--- RECORD EXCERPTS Enclosed Below ---

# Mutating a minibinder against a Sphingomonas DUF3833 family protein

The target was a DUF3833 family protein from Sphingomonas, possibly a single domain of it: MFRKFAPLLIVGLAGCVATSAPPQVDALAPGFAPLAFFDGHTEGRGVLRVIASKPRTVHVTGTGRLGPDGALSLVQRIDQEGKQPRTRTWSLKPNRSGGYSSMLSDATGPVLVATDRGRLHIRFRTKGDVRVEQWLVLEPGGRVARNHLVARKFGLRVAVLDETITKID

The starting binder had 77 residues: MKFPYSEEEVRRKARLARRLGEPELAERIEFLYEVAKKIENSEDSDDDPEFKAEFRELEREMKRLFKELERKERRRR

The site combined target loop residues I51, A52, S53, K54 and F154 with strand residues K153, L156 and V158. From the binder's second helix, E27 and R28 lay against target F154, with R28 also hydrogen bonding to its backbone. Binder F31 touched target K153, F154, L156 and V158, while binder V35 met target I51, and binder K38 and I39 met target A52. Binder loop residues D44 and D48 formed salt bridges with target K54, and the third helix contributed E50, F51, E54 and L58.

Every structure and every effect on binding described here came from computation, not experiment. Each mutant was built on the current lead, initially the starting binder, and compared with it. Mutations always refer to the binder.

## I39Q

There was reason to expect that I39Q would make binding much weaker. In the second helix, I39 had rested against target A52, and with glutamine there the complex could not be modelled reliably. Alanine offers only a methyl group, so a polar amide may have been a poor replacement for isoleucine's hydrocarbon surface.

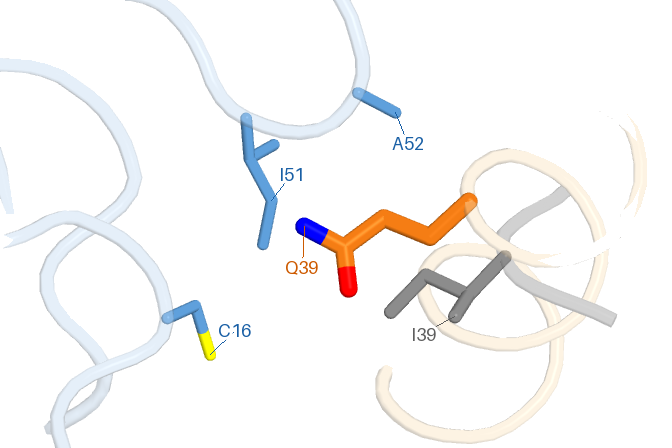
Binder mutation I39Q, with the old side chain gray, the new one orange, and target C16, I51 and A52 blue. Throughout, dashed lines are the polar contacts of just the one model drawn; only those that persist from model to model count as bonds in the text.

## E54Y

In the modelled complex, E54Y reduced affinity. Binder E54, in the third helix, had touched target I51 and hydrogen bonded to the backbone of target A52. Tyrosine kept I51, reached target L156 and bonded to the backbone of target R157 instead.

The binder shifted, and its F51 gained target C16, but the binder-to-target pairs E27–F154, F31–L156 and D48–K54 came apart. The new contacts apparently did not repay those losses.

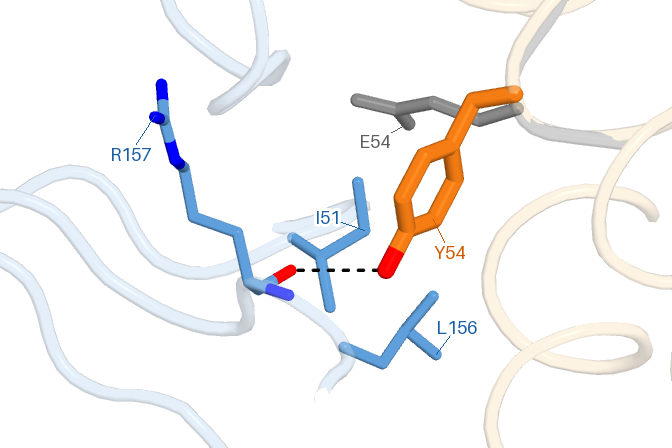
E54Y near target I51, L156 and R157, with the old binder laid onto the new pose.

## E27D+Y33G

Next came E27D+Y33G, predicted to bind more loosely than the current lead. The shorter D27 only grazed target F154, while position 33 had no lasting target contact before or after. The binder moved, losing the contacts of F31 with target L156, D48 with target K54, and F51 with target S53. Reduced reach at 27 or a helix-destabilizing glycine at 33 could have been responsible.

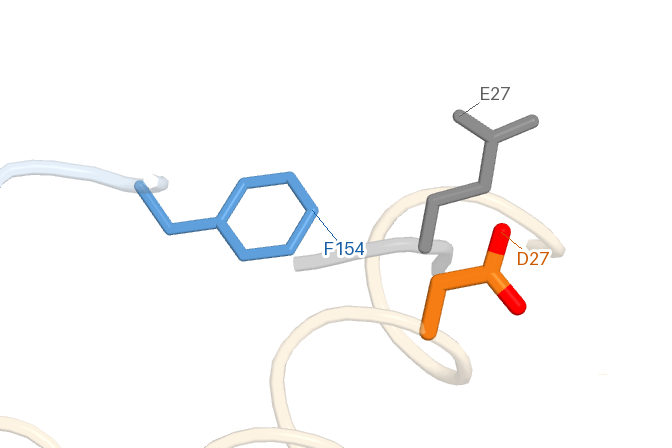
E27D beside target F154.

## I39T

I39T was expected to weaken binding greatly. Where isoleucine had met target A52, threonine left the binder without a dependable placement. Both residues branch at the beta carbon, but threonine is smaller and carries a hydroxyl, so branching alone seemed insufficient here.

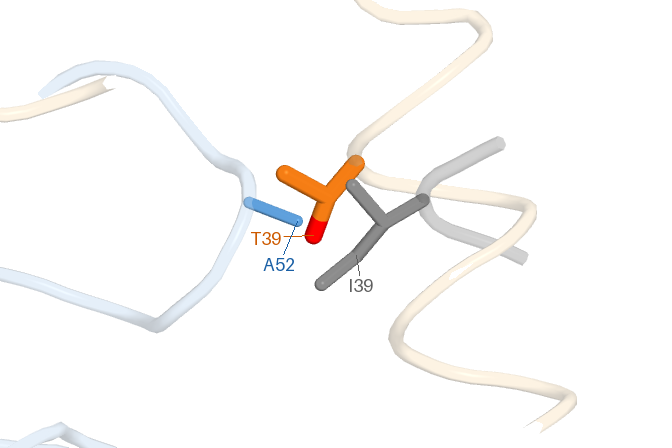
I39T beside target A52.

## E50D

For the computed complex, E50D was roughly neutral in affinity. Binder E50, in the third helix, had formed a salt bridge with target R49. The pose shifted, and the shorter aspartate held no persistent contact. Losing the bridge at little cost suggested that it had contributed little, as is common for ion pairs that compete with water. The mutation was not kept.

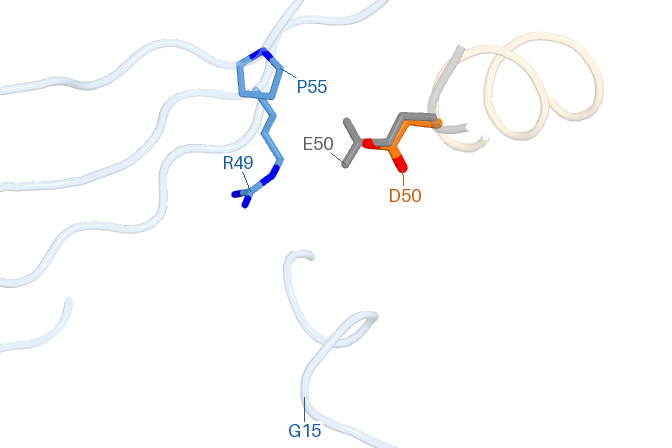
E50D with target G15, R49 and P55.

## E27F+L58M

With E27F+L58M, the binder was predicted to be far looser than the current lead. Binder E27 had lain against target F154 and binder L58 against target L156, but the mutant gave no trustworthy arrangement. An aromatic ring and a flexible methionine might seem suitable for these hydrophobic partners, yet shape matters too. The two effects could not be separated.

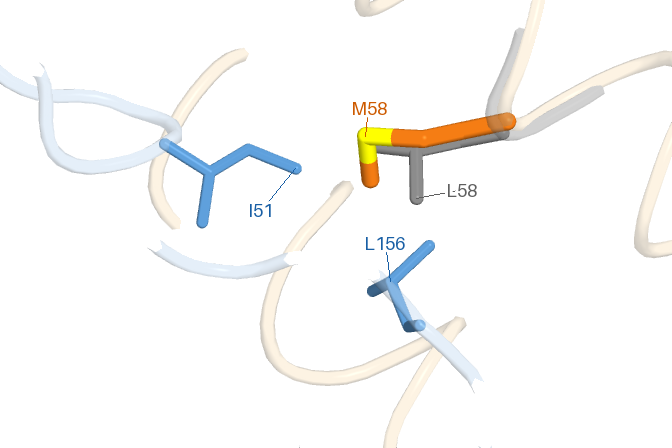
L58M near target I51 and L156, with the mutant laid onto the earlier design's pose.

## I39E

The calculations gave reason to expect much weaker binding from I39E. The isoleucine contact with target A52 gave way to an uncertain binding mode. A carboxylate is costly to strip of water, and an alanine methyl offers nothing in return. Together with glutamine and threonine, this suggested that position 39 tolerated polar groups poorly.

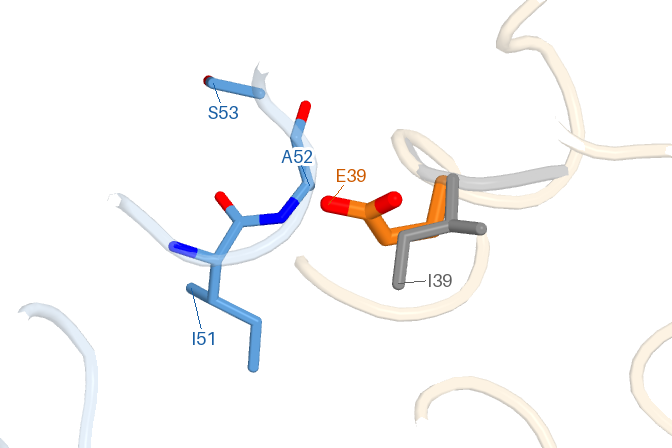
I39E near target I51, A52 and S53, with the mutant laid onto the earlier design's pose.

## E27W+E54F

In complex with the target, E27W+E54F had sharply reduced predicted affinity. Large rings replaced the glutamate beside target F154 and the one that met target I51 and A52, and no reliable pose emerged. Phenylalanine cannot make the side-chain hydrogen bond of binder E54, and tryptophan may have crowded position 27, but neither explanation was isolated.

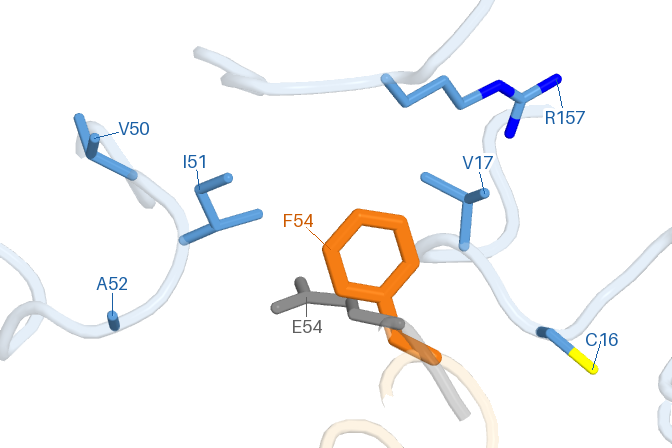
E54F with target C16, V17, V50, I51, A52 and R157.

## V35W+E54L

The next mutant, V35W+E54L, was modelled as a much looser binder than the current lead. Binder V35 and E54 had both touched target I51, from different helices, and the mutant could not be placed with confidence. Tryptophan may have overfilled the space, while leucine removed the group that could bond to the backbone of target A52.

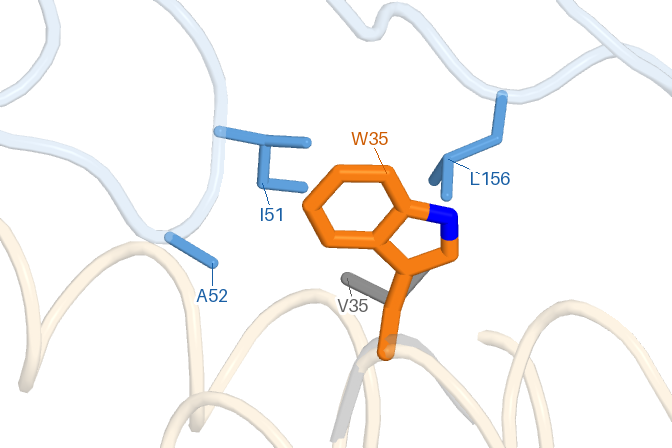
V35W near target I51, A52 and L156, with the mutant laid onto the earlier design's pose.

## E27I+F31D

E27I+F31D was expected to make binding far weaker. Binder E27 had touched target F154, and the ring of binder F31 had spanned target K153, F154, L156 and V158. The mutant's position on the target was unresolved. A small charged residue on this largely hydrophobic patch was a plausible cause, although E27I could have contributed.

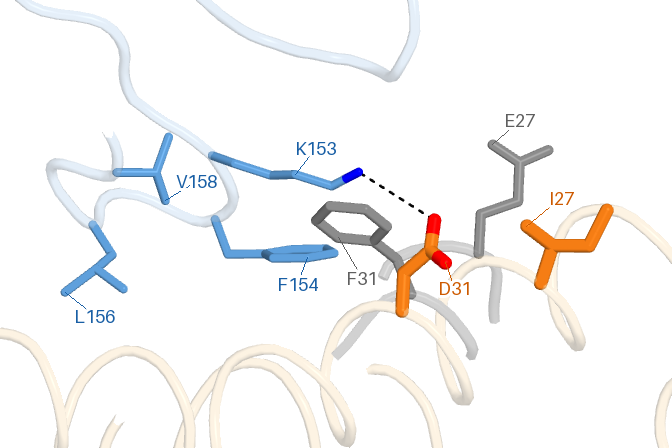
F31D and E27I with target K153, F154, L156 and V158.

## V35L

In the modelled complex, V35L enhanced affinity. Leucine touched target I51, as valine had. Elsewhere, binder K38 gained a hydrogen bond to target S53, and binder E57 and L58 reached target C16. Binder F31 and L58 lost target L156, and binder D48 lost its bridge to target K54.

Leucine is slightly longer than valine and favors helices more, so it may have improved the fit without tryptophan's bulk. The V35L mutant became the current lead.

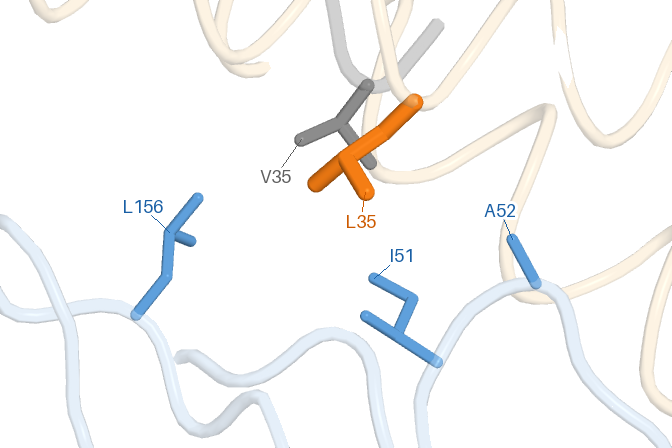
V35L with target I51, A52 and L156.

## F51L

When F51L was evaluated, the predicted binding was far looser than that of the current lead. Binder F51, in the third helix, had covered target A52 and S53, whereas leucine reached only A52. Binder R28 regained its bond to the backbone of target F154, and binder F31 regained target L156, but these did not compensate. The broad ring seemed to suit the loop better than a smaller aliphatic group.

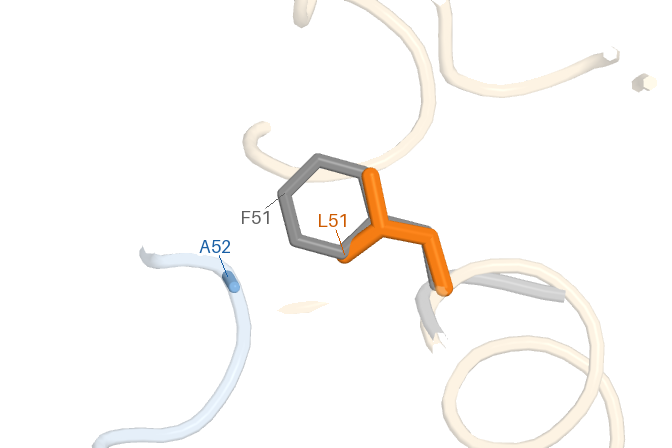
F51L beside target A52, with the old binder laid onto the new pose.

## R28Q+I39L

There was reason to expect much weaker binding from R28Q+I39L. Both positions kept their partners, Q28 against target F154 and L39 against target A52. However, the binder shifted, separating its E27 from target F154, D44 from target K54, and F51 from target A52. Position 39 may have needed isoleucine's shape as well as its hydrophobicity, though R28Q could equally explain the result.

--- End of Enclosed RECORD EXCERPTS ---

What's needed is an exact copy of every entry, minus the pictures.

# Mutating a minibinder against a Sphingomonas DUF3833 family protein

The target was a DUF3833 family protein from Sphingomonas, possibly a single domain of it: MFRKFAPLLIVGLAGCVATSAPPQVDALAPGFAPLAFFDGHTEGRGVLRVIASKPRTVHVTGTGRLGPDGALSLVQRIDQEGKQPRTRTWSLKPNRSGGYSSMLSDATGPVLVATDRGRLHIRFRTKGDVRVEQWLVLEPGGRVARNHLVARKFGLRVAVLDETITKID

The starting binder had 77 residues: MKFPYSEEEVRRKARLARRLGEPELAERIEFLYEVAKKIENSEDSDDDPEFKAEFRELEREMKRLFKELERKERRRR

The site combined target loop residues I51, A52, S53, K54 and F154 with strand residues K153, L156 and V158. From the binder's second helix, E27 and R28 lay against target F154, with R28 also hydrogen bonding to its backbone. Binder F31 touched target K153, F154, L156 and V158, while binder V35 met target I51, and binder K38 and I39 met target A52. Binder loop residues D44 and D48 formed salt bridges with target K54, and the third helix contributed E50, F51, E54 and L58.

Every structure and every effect on binding described here came from computation, not experiment. Each mutant was built on the current lead, initially the starting binder, and compared with it. Mutations always refer to the binder.

## I39Q

There was reason to expect that I39Q would make binding much weaker. In the second helix, I39 had rested against target A52, and with glutamine there the complex could not be modelled reliably. Alanine offers only a methyl group, so a polar amide may have been a poor replacement for isoleucine's hydrocarbon surface.

Binder mutation I39Q, with the old side chain gray, the new one orange, and target C16, I51 and A52 blue. Throughout, dashed lines are the polar contacts of just the one model drawn; only those that persist from model to model count as bonds in the text.

## E54Y

In the modelled complex, E54Y reduced affinity. Binder E54, in the third helix, had touched target I51 and hydrogen bonded to the backbone of target A52. Tyrosine kept I51, reached target L156 and bonded to the backbone of target R157 instead.

The binder shifted, and its F51 gained target C16, but the binder-to-target pairs E27–F154, F31–L156 and D48–K54 came apart. The new contacts apparently did not repay those losses.

E54Y near target I51, L156 and R157, with the old binder laid onto the new pose.

## E27D+Y33G

Next came E27D+Y33G, predicted to bind more loosely than the current lead. The shorter D27 only grazed target F154, while position 33 had no lasting target contact before or after. The binder moved, losing the contacts of F31 with target L156, D48 with target K54, and F51 with target S53. Reduced reach at 27 or a helix-destabilizing glycine at 33 could have been responsible.

E27D beside target F154.

## I39T

I39T was expected to weaken binding greatly. Where isoleucine had met target A52, threonine left the binder without a dependable placement. Both residues branch at the beta carbon, but threonine is smaller and carries a hydroxyl, so branching alone seemed insufficient here.

I39T beside target A52.

## E50D

For the computed complex, E50D was roughly neutral in affinity. Binder E50, in the third helix, had formed a salt bridge with target R49. The pose shifted, and the shorter aspartate held no persistent contact. Losing the bridge at little cost suggested that it had contributed little, as is common for ion pairs that compete with water. The mutation was not kept.

E50D with target G15, R49 and P55.

## E27F+L58M

With E27F+L58M, the binder was predicted to be far looser than the current lead. Binder E27 had lain against target F154 and binder L58 against target L156, but the mutant gave no trustworthy arrangement. An aromatic ring and a flexible methionine might seem suitable for these hydrophobic partners, yet shape matters too. The two effects could not be separated.

L58M near target I51 and L156, with the mutant laid onto the earlier design's pose.

## I39E

The calculations gave reason to expect much weaker binding from I39E. The isoleucine contact with target A52 gave way to an uncertain binding mode. A carboxylate is costly to strip of water, and an alanine methyl offers nothing in return. Together with glutamine and threonine, this suggested that position 39 tolerated polar groups poorly.

I39E near target I51, A52 and S53, with the mutant laid onto the earlier design's pose.

## E27W+E54F

In complex with the target, E27W+E54F had sharply reduced predicted affinity. Large rings replaced the glutamate beside target F154 and the one that met target I51 and A52, and no reliable pose emerged. Phenylalanine cannot make the side-chain hydrogen bond of binder E54, and tryptophan may have crowded position 27, but neither explanation was isolated.

E54F with target C16, V17, V50, I51, A52 and R157.

## V35W+E54L

The next mutant, V35W+E54L, was modelled as a much looser binder than the current lead. Binder V35 and E54 had both touched target I51, from different helices, and the mutant could not be placed with confidence. Tryptophan may have overfilled the space, while leucine removed the group that could bond to the backbone of target A52.

V35W near target I51, A52 and L156, with the mutant laid onto the earlier design's pose.

## E27I+F31D

E27I+F31D was expected to make binding far weaker. Binder E27 had touched target F154, and the ring of binder F31 had spanned target K153, F154, L156 and V158. The mutant's position on the target was unresolved. A small charged residue on this largely hydrophobic patch was a plausible cause, although E27I could have contributed.

F31D and E27I with target K153, F154, L156 and V158.

## V35L

In the modelled complex, V35L enhanced affinity. Leucine touched target I51, as valine had. Elsewhere, binder K38 gained a hydrogen bond to target S53, and binder E57 and L58 reached target C16. Binder F31 and L58 lost target L156, and binder D48 lost its bridge to target K54.

Leucine is slightly longer than valine and favors helices more, so it may have improved the fit without tryptophan's bulk. The V35L mutant became the current lead.

V35L with target I51, A52 and L156.

## F51L

When F51L was evaluated, the predicted binding was far looser than that of the current lead. Binder F51, in the third helix, had covered target A52 and S53, whereas leucine reached only A52. Binder R28 regained its bond to the backbone of target F154, and binder F31 regained target L156, but these did not compensate. The broad ring seemed to suit the loop better than a smaller aliphatic group.

F51L beside target A52, with the old binder laid onto the new pose.

## R28Q+I39L

There was reason to expect much weaker binding from R28Q+I39L. Both positions kept their partners, Q28 against target F154 and L39 against target A52. However, the binder shifted, separating its E27 from target F154, D44 from target K54, and F51 from target A52. Position 39 may have needed isoleucine's shape as well as its hydrophobicity, though R28Q could equally explain the result.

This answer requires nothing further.